Jude wakes Willem in the middle of the night asking for a ride to his doctor, Andy, saying he has had an “accident.” In the cab, Willem realizes Jude is holding a towel covered in blood to his arm. After seeing Jude, Andy tells Willem that he suspects Jude has attempted suicide, though Jude denies it. Willem has known that Jude regularly cuts himself since their college years, but when he tries to talk to Jude about it, Jude shuts down, so Willem has come to realize that continued friendship with Jude is conditional upon ignoring this self-harm. He tries to begin a conversation about the possible suicide attempt the next day back at the apartment, but Jude will not discuss it. He will not even agree to cancel the party they have planned to host that evening.

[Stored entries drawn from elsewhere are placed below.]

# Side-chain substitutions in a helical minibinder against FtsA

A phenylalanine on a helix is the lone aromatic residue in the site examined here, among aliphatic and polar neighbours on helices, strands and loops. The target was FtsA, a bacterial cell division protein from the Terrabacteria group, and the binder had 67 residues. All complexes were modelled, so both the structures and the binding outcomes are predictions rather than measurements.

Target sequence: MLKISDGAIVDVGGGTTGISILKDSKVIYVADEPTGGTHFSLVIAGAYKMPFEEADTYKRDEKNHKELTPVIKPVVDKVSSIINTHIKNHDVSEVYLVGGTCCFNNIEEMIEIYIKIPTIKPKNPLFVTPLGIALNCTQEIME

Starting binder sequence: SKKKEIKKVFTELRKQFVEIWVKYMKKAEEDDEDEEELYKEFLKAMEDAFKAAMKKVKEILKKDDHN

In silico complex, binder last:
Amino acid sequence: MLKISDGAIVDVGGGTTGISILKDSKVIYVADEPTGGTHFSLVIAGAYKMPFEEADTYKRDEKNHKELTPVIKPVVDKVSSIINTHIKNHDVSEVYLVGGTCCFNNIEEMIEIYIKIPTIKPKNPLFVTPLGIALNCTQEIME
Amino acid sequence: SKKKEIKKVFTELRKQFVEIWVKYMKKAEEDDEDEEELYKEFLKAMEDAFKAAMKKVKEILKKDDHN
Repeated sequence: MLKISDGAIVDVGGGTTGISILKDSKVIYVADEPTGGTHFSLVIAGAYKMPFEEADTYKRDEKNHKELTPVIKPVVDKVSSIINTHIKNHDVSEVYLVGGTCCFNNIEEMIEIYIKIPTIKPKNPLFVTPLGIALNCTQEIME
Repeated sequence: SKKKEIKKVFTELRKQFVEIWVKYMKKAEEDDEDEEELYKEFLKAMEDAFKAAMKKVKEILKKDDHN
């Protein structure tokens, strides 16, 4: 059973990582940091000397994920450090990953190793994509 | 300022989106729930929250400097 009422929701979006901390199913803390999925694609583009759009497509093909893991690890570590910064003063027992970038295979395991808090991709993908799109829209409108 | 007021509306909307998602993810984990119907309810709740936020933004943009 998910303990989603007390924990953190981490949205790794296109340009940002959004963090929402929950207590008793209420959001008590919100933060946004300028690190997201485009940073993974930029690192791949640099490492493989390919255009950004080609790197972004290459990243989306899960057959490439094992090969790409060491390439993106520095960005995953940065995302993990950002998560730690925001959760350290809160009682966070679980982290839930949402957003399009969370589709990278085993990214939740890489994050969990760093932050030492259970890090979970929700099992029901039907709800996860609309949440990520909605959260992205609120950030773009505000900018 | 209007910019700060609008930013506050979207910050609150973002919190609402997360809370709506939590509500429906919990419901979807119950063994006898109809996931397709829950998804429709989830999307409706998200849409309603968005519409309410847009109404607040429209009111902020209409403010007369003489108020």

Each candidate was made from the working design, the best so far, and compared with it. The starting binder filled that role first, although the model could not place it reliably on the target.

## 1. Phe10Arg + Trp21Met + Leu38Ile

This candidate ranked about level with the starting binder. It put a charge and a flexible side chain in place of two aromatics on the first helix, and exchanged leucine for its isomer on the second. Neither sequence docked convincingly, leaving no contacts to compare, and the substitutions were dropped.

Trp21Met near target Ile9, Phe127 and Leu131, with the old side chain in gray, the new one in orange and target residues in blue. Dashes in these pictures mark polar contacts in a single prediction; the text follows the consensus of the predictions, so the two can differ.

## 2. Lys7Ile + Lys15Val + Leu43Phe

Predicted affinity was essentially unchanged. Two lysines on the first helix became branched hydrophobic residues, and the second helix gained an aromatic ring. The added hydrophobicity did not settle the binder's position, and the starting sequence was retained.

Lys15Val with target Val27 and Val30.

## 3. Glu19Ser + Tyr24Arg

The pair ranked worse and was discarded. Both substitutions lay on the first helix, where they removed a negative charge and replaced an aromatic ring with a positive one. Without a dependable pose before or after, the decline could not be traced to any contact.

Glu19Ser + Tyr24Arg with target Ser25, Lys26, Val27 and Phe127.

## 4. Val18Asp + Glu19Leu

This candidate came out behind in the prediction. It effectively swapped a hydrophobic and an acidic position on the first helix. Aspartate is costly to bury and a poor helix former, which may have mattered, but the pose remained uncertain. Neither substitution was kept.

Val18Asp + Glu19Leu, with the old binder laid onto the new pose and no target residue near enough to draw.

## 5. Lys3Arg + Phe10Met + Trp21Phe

JB and Malcolm arrive before the other party guests, and the four go to the roof so JB can smoke, realizing only belatedly that neither Jude nor Willem has brought the key to the stairwell and they are stuck on the roof. Jude proposes that the other men lower him down to the fire escape so he can break in through his bedroom window. Although Willem strenuously objects, not wanting to risk any further possible injury to Jude, they have no other option because Jude has rigged his window lock in a particular way that only he knows how to handle. The difficult process of breaking in seems to draw Willem and Jude back together, reconciling them after Willem’s uncomfortable attempt at conversation earlier that day.

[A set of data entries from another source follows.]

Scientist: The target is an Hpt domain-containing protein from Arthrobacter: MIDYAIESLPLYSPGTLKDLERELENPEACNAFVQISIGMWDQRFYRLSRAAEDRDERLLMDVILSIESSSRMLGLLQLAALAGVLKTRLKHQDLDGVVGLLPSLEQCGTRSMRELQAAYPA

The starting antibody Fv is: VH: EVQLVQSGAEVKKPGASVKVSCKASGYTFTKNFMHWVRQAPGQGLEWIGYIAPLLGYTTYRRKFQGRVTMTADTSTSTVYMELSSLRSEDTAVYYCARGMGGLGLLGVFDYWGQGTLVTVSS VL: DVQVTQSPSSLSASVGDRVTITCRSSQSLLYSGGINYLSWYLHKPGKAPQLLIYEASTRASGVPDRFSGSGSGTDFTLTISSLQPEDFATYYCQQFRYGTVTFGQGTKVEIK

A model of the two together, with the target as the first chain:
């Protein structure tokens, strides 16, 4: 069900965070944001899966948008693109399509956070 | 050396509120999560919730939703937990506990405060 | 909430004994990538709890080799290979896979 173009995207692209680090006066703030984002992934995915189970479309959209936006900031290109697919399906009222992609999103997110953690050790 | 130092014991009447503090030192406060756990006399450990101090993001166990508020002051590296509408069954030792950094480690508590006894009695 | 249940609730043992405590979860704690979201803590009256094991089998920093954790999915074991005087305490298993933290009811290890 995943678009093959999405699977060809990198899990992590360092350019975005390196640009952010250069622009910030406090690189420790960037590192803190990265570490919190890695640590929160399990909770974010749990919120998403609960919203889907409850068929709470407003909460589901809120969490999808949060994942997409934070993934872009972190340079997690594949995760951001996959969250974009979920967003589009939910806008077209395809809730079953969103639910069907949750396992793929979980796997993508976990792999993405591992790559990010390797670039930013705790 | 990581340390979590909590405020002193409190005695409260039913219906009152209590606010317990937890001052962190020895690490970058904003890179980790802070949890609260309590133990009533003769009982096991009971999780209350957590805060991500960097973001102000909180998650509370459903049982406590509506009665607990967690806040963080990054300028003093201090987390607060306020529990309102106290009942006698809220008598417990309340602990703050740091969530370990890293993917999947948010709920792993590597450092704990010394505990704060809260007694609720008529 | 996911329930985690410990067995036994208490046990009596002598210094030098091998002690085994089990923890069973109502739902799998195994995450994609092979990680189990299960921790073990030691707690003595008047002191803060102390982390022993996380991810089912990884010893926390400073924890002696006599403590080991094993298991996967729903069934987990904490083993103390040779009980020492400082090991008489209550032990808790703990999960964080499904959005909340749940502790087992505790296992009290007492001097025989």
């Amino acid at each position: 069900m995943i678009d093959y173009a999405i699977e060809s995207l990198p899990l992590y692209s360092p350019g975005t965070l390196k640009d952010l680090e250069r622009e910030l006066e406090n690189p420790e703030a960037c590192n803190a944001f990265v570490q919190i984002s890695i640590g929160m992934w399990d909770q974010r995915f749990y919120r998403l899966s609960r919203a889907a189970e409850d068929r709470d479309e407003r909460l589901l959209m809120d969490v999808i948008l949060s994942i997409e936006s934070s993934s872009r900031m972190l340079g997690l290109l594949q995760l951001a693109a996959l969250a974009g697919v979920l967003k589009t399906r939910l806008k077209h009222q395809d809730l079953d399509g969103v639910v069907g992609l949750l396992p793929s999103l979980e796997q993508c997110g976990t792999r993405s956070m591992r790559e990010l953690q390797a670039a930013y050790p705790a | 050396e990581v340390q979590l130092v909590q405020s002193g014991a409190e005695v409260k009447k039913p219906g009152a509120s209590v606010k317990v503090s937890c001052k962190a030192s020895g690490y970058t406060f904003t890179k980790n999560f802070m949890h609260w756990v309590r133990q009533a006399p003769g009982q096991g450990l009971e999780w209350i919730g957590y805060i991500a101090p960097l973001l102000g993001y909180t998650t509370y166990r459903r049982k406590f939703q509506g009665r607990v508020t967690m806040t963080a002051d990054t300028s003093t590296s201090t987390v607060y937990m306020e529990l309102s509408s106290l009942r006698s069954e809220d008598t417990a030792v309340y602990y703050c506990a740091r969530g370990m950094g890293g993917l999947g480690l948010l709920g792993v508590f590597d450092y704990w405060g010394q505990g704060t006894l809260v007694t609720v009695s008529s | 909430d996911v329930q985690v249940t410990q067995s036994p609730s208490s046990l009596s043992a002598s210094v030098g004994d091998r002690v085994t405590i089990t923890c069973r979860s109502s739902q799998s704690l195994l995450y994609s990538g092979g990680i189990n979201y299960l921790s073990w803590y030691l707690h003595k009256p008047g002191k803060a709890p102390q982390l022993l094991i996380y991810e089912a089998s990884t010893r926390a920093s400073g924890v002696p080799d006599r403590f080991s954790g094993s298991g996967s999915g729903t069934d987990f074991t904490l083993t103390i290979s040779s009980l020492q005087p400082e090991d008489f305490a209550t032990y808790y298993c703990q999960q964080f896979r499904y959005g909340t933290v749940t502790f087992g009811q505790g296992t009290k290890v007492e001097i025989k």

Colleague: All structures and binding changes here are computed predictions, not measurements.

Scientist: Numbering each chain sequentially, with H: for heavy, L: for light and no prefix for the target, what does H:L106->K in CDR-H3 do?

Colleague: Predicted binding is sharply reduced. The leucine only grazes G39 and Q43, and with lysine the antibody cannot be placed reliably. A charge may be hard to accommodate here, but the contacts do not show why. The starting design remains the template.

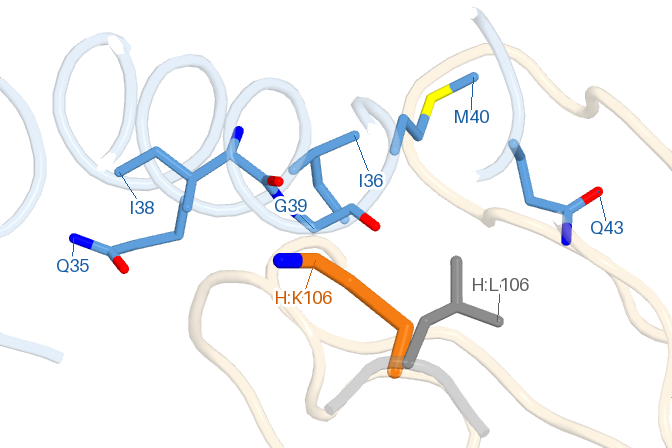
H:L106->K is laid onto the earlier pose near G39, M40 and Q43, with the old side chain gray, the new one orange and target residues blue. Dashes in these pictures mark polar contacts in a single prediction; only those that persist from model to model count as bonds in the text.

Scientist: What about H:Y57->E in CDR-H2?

Chapters 2 and 3 of Part 1 continue to offer up several thematic red herrings that first-time readers probably assume will be pivotal for the rest of the novel. The tragedies in Willem’s past, for instance, seem significant, as do themes of racial and sexual identity formation as seen through Malcolm’s struggles. Much like the class differences raised in Chapter 1, however, these themes will quickly pale in comparison to the novel’s overwhelming preoccupation with Jude, which Chapter 3 begins to hint at and move toward. Malcolm’s discomfort with his own racial identity and lack of confidence in his own sexuality could easily be the focus of a novel, but this novel introduces them here only to lure the reader into the sense that this story will be much like other coming-of-age New York-based novels before turning the story in a completely different direction beginning in Part 2. Going forward, readers will see that topics like racial and sexual identity are not unimportant to Yanagihara but that this story is primarily concerned with a person who comes from exceptional suffering rather than a person who faces common identity conundrums.
While Chapter 2’s focus on JB’s art provides several more indicators of his privilege, such as his ability to rent out New York City art studio space in addition to his apartment, it also reveals the love for his friends that often goes unspoken. After struggling to find artistic inspiration for years, he finds it in images of his three closest friends. He paints them the way he sees them, each one bathed in an almost magical-looking light. Even as his world expands in the coming chapters as he grows more and more successful, he maintains this artistic focus, making a career out of rendering his friends’ candid moments in loving hues. The paintings reveal his steadfast love for each of them even when his words tell a different story.